◆ **Requirement**
From the line containing "Ile30→Thr near target" to the last line of the records below, repeat every line exactly and add nothing else.

Source records:
- - -
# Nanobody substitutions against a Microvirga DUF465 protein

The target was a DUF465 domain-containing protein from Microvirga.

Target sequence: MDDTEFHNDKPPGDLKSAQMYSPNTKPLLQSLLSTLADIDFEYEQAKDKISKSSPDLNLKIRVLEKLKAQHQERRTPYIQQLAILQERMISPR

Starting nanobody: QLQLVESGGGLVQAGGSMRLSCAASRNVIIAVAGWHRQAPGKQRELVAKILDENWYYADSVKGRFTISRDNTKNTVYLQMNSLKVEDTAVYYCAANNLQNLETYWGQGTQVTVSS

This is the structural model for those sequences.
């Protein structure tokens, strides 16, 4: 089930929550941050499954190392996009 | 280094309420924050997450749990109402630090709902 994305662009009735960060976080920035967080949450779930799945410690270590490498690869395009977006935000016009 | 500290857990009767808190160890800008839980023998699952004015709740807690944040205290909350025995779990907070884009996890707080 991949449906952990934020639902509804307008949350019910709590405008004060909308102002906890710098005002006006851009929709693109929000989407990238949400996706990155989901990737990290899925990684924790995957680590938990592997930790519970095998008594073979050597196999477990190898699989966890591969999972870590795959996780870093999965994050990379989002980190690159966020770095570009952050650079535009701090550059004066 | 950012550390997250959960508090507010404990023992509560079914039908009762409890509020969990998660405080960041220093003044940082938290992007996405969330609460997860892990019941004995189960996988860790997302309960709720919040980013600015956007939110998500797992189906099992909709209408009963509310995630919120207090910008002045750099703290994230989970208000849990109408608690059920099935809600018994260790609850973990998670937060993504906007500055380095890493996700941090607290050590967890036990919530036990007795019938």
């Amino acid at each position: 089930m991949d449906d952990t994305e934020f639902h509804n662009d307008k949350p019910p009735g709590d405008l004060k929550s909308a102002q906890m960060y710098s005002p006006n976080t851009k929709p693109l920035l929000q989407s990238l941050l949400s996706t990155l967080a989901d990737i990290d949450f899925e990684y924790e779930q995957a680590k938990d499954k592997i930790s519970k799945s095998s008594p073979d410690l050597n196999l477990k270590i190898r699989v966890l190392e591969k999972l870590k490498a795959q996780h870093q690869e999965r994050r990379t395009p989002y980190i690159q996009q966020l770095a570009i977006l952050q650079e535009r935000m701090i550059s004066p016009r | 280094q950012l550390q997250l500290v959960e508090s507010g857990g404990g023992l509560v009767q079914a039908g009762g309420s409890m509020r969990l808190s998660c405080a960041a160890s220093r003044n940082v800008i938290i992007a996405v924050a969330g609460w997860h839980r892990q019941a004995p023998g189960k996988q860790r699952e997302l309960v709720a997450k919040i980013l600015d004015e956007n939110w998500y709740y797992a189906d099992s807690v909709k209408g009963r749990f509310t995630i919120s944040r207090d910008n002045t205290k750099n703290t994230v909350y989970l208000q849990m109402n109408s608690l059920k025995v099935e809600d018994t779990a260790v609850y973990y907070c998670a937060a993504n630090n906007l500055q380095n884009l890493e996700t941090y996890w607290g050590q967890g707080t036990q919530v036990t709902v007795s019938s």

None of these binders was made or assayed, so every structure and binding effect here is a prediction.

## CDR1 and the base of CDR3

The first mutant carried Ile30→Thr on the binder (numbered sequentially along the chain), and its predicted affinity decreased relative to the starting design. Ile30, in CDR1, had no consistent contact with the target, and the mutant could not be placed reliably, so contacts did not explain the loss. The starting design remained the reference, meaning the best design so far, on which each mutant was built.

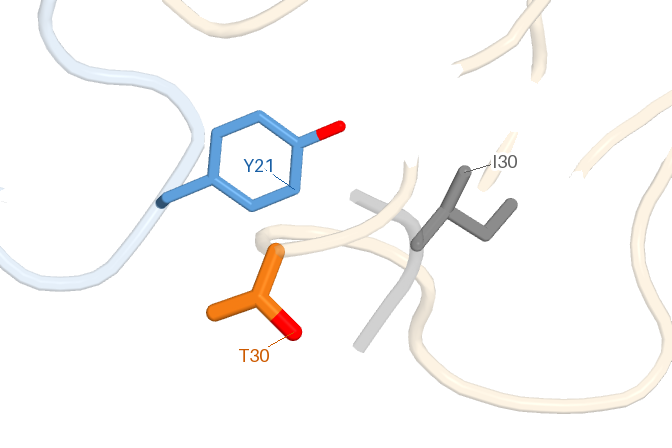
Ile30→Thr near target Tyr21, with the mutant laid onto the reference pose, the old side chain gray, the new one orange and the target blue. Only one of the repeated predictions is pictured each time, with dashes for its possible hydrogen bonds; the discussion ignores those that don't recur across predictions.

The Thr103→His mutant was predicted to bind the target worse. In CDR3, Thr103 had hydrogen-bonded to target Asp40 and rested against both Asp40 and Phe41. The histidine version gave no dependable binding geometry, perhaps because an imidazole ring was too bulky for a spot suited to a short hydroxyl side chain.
- - -
◆ **Output**
Ile30→Thr near target Tyr21, with the mutant laid onto the reference pose, the old side chain gray, the new one orange and the target blue. Only one of the repeated predictions is pictured each time, with dashes for its possible hydrogen bonds; the discussion ignores those that don't recur across predictions.

The Thr103→His mutant was predicted to bind the target worse. In CDR3, Thr103 had hydrogen-bonded to target Asp40 and rested against both Asp40 and Phe41. The histidine version gave no dependable binding geometry, perhaps because an imidazole ring was too bulky for a spot suited to a short hydroxyl side chain.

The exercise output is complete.